Ganz falsch macht die Regierung aber dennoch nicht alles …
Die ganze Abbau-Politik wird nicht goutiert. Die tieferen und mittleren Einkommen wurden in den vergangenen Jahren massiv zusätzlich belastet. Der Abbau von Kantonspersonal und die linearen Lohnkürzungen waren übertrieben, ebenso die harten Einschnitte bei der Pensionskasse. Die Regierung hat versucht, ihren Sparplan auf dem Buckel der Einwohnerinnen und Einwohner und der Angestellten durchzuboxen.
Baselland war in einer Notlage.
Die finanzielle Situation war nicht besonders gut, das ist richtig. Sie ist entstanden, weil über Jahre hinweg die Steuern für hohe Einkommen und Unternehmen gesenkt wurden. Dass man jetzt abgebaut und vor allem tiefere und mittlere Einkommen zusätzlich belastet hat, war falsch.
Mittlerweile scheint der Kanton den Weg aus den roten Zahlen immerhin gefunden zu haben.
Ja, aber man muss den Preis dafür sehen. Man hat beispielsweise die Prämienverbilligung völlig entgegen der Alltagsrealität der Menschen stark gekürzt. Dabei sind die Prämien fast ungebremst weiter gewachsen.
Soeben hat Finanzdirektor Anton Lauber angekündigt, diese Unterstützung wieder etwas zu erhöhen.
Sie sagen es richtig: etwas. Doch das reicht bei Weitem nicht. Noch 2010 wurde mehr Geld für die Prämienverbilligung ausgegeben als heute, obwohl die Prämien tiefer waren.
Die kantonale SP hat eine Initiative lanciert, die verlangt, dass die Prämien nicht mehr als 10 Prozent des Einkommens wegfressen dürfen.
Halten Sie daran fest?
Natürlich. Als einst das neue Krankenversicherungsgesetz eingeführt worden war, lag das Sozialziel für die privaten Haushalte bei 8 Prozent. Im Baselbiet sind wir im Moment bei etwa 15 Prozent des Einkommens, das die Menschen für die Prämien bezahlen – das ist weit über dem Durchschnitt der Schweizer Kantone. Wenn wir mit unserer Initiative nun eine Obergrenze von 10 Prozent verlangen, ist das ein moderater Ansatz. Wie gesagt: Tiefe und mittlere Einkommen müssen nun wieder entlastet werden.
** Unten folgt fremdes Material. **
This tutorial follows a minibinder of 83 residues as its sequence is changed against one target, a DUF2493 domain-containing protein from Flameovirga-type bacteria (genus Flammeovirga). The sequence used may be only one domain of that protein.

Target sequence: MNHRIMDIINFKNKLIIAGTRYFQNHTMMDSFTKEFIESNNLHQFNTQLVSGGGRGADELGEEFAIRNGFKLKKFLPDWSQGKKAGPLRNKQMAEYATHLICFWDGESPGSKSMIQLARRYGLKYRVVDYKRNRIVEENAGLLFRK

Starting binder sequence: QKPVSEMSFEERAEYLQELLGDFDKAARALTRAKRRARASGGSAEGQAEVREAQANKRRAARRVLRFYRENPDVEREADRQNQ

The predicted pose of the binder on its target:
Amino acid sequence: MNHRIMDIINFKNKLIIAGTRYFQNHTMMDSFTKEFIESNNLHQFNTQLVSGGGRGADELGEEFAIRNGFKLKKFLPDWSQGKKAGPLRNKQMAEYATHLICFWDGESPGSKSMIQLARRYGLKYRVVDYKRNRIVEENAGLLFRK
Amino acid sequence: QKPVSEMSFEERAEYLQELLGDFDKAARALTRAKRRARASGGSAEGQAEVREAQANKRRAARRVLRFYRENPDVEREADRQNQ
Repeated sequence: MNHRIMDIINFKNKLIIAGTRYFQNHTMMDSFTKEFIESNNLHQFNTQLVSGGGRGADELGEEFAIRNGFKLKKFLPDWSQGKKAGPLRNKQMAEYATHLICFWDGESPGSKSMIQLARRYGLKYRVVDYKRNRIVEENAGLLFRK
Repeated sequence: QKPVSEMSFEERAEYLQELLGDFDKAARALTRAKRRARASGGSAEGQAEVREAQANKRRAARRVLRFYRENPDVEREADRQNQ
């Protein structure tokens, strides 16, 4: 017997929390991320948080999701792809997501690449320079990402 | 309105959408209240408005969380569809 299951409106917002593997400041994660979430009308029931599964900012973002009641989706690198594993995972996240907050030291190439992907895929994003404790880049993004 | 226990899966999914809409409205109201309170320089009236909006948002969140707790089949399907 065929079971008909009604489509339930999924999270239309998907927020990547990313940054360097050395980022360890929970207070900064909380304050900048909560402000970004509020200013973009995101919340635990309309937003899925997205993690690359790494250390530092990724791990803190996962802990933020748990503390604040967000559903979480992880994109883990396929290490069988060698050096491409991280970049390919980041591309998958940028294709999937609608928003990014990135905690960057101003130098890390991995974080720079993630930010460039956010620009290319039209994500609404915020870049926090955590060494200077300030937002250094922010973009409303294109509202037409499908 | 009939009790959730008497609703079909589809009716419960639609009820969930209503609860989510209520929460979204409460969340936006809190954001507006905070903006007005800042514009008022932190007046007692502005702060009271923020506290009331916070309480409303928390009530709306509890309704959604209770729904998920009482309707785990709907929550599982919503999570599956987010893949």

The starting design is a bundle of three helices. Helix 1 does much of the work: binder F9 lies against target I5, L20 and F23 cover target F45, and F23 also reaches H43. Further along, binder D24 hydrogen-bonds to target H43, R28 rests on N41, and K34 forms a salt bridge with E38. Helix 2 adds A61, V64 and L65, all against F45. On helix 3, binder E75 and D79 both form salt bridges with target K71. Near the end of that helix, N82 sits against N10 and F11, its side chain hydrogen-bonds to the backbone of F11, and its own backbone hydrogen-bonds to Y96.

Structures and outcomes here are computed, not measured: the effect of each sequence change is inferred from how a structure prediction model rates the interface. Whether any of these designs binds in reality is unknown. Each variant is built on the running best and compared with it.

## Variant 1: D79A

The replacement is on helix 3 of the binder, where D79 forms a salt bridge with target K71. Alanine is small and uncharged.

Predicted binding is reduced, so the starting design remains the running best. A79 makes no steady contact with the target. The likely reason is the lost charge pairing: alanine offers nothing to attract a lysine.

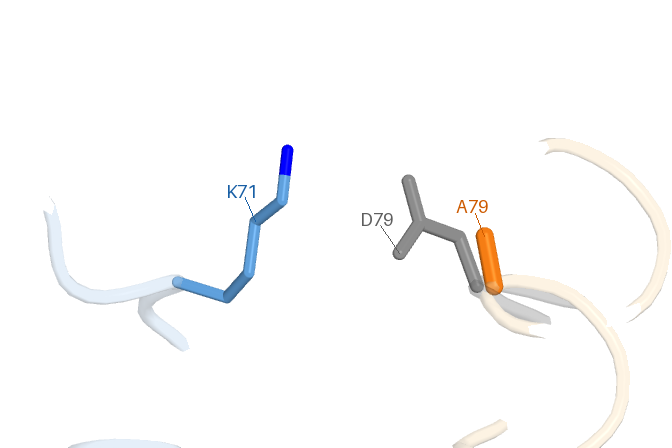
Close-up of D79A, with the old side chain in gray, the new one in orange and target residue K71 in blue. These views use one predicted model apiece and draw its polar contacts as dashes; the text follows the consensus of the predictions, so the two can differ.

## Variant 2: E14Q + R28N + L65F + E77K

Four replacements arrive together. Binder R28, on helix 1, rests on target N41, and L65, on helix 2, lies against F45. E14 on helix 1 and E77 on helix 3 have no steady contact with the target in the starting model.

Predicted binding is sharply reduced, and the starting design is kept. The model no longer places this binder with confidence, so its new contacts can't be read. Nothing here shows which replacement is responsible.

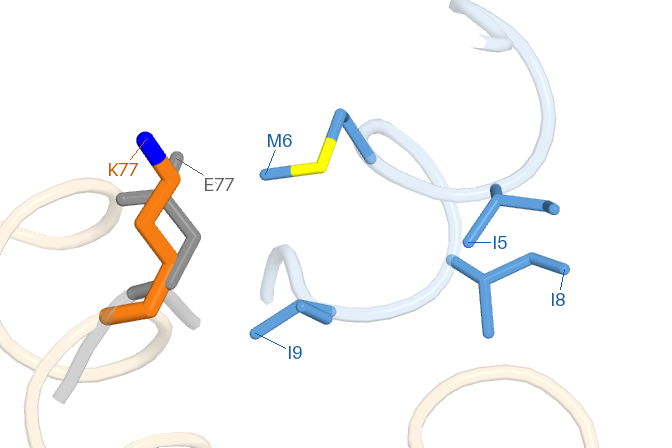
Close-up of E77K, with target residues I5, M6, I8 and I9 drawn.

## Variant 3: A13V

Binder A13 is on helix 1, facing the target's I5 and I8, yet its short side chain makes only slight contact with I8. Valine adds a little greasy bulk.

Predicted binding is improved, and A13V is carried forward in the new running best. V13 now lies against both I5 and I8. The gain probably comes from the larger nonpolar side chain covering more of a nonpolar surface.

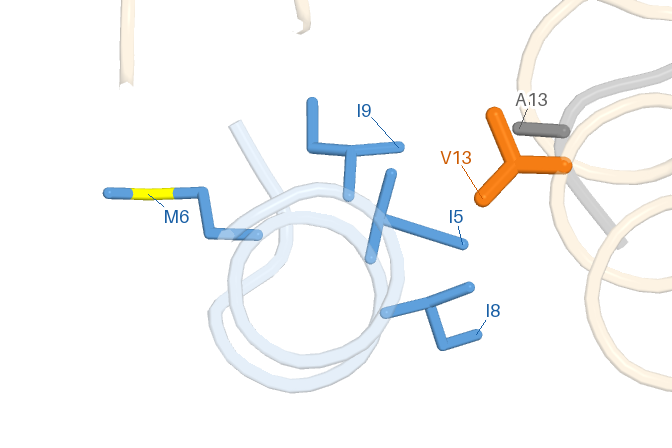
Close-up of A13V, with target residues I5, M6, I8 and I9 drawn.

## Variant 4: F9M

Und was ist mit den höheren Löhnen? Hier gibt es eine überaus steile Progression. Die Regierung plant, diese Kurve nun zu glätten.
Es ist das Wesen eines sozialen Steuersystems, dass höhere Einkommen auch höher besteuert werden. Daran gibt es überhaupt nichts zu ändern.
Man kann mit solcher Politik auch gute Steuerzahler vertreiben. Beispiel: Die SP setzte durch, dass die Pauschalbesteuerung für reiche Ausländer im Baselbiet abgeschafft wurde. Folge: Sämtliche der einst 16 Pauschalbesteuerten verliessen den Kanton. Damit gingen Einnahmen verloren!
Sind Sie sicher? Wir wissen nur, dass diese Leute weg sind. Aber wissen wir, wer nun in deren Villen wohnt? Die neuen Bewohner bezahlen bestimmt auch Steuern. Doch hier geht es um weit mehr: Es geht um Gerechtigkeit. Niemand versteht, dass nicht alle Einwohner nach dem gleichen System besteuert werden. Darum wurde dieser Initiative zugestimmt.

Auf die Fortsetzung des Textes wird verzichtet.